Моюсь водой, закаляюсь водой —
Бодрый всегда и всегда молодой!
Пейте пиво заводов «Главпива»,
Курите сигары «Главтабака»…
2. Читателю предлагается совершить прогулку на яхте вместе с главными героями нашего повествования

Затем он сходил на набережную Железного лома, чтобы подобрать новый клинок к своей шпаге.

А.Дюма, «Три мушкетера»

Теперь нам придется перенестись во времени на несколько часов назад, а в пространстве — с палубы «Узбекистана» на толкучий рынок большого приморского города.

По случаю воскресенья рынок был так густо наполнен людьми, что его можно было смело уподобить плотному веществу, элементы которого находятся в непрерывном движении.

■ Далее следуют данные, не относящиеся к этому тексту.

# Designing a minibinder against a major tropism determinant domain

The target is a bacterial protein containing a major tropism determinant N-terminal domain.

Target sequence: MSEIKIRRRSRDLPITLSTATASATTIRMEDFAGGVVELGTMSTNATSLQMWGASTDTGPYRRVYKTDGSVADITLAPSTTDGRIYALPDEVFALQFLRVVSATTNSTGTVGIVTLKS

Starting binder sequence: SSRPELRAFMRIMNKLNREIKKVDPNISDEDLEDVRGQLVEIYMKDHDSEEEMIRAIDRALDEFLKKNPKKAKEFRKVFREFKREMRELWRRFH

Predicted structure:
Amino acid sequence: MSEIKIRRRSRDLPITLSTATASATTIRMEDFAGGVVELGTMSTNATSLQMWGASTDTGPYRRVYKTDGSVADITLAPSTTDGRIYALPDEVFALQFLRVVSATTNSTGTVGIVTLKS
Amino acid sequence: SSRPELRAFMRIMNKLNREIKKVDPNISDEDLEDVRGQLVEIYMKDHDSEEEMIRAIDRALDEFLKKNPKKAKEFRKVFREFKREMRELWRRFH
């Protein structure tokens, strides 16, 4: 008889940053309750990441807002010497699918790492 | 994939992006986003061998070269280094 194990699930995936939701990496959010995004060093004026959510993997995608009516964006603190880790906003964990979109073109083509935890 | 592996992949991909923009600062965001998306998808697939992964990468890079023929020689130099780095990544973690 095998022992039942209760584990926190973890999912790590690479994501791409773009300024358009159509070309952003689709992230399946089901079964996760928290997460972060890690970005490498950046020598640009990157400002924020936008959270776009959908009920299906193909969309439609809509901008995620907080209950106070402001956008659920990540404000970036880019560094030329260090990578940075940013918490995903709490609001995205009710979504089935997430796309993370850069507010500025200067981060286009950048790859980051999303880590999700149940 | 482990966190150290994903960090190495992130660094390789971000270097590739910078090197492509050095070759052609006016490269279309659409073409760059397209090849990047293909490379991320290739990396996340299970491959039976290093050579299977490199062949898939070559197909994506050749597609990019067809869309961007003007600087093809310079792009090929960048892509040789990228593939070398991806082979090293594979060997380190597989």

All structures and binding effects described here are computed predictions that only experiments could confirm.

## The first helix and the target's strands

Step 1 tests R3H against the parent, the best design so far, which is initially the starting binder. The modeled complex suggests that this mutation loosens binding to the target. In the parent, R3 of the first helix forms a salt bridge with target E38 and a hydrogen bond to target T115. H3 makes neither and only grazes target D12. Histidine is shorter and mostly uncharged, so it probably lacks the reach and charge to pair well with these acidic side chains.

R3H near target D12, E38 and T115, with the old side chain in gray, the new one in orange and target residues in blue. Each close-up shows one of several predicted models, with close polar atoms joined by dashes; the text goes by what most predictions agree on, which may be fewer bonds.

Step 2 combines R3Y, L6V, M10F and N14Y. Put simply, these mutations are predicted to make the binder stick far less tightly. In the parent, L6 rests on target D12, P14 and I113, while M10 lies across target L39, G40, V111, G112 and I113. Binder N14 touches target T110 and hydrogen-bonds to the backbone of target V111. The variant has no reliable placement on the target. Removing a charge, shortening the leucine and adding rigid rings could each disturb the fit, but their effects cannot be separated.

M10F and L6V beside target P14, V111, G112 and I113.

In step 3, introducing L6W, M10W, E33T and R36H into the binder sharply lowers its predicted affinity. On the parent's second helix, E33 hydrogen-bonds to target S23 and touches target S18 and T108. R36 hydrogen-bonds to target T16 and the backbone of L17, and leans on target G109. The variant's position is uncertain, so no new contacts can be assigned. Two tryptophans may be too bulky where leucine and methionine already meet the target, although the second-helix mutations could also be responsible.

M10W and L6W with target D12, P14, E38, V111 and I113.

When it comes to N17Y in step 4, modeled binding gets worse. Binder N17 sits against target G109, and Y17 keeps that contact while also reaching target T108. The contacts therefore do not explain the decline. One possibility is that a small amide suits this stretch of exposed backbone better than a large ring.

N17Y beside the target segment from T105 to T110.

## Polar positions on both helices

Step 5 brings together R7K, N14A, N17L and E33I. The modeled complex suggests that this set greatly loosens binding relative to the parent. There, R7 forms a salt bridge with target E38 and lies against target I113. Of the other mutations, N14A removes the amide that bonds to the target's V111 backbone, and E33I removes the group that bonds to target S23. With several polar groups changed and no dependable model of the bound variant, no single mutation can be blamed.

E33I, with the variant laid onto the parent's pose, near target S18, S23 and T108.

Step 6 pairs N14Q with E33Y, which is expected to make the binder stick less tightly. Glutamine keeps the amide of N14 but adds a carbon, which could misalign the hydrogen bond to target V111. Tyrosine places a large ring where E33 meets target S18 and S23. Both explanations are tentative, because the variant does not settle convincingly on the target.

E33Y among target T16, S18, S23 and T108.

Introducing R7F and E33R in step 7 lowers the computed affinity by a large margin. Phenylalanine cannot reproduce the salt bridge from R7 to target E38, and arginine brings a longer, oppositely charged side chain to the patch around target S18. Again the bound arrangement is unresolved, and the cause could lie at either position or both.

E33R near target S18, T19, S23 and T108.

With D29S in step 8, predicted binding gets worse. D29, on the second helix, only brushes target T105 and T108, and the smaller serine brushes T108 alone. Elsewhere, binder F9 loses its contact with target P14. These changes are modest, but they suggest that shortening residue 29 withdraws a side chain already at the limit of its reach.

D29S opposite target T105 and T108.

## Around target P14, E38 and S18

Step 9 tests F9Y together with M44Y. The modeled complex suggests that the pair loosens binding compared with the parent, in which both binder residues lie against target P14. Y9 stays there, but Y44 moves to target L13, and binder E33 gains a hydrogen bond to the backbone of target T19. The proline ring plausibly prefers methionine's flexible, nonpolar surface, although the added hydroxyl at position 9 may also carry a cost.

Продавцы и покупатели, обладая противоположными по знаку зарядами спроса и предложения, тяготели друг к другу, преодолевая противодействующие силы расхождений в ценах.

Сдержанные возгласы продавцов, лихие выкрики мороженщиц, разноязыкий говор, яркие краски модных товаров, сложная смесь запахов пота, одеколона и мясокомбинатских пирожков обрушивались лавиной на органы чувств.

К толкучке быстрым шагом приближались двое долговязых молодых людей. Один из них, белобрысый светлоглазый парень в тенниске огненных тонов и брюках цвета «беж», взглянул на часы и сказал:

— Четверть девятого. Валька, наверное, уже ждет на яхт-клубе.

— Подождет. В крайнем случае получишь вздрючку, — отозвался второй парень.

У него было крутолобое, скуластое лицо и шапка темных волос; серые глаза смотрели спокойно и чуточку насмешливо: из-под засученных рукавов белой рубашки торчали длинные и крепкие волосатые руки.

Молодые люди с ходу врезались в толпу у ворот и попытались, подобно жестким гамма-квантам, проскочить сквозь нее прямолинейно, но на первых же метрах их скорость заметно снизилась.

Они остановились возле киоска с газированной водой. За киоском высились ворота с черно-золотой табличкой: «РЫНОК РЕАЛИЗАЦИИ НЕНУЖНЫХ НАСЕЛЕНИЮ ВЕЩЕЙ».

— Странное дело, — заметил Юра (так звали парня в тенниске), — на одних вывесках «продажа», на других — «реализация». Почему такой разнобой, а, Колька?

— Реализация, — вдумчиво сказал Николай, — приведение к реальности… Когда-то этим делом идеалист Платон занимался, а теперь — торговая сеть.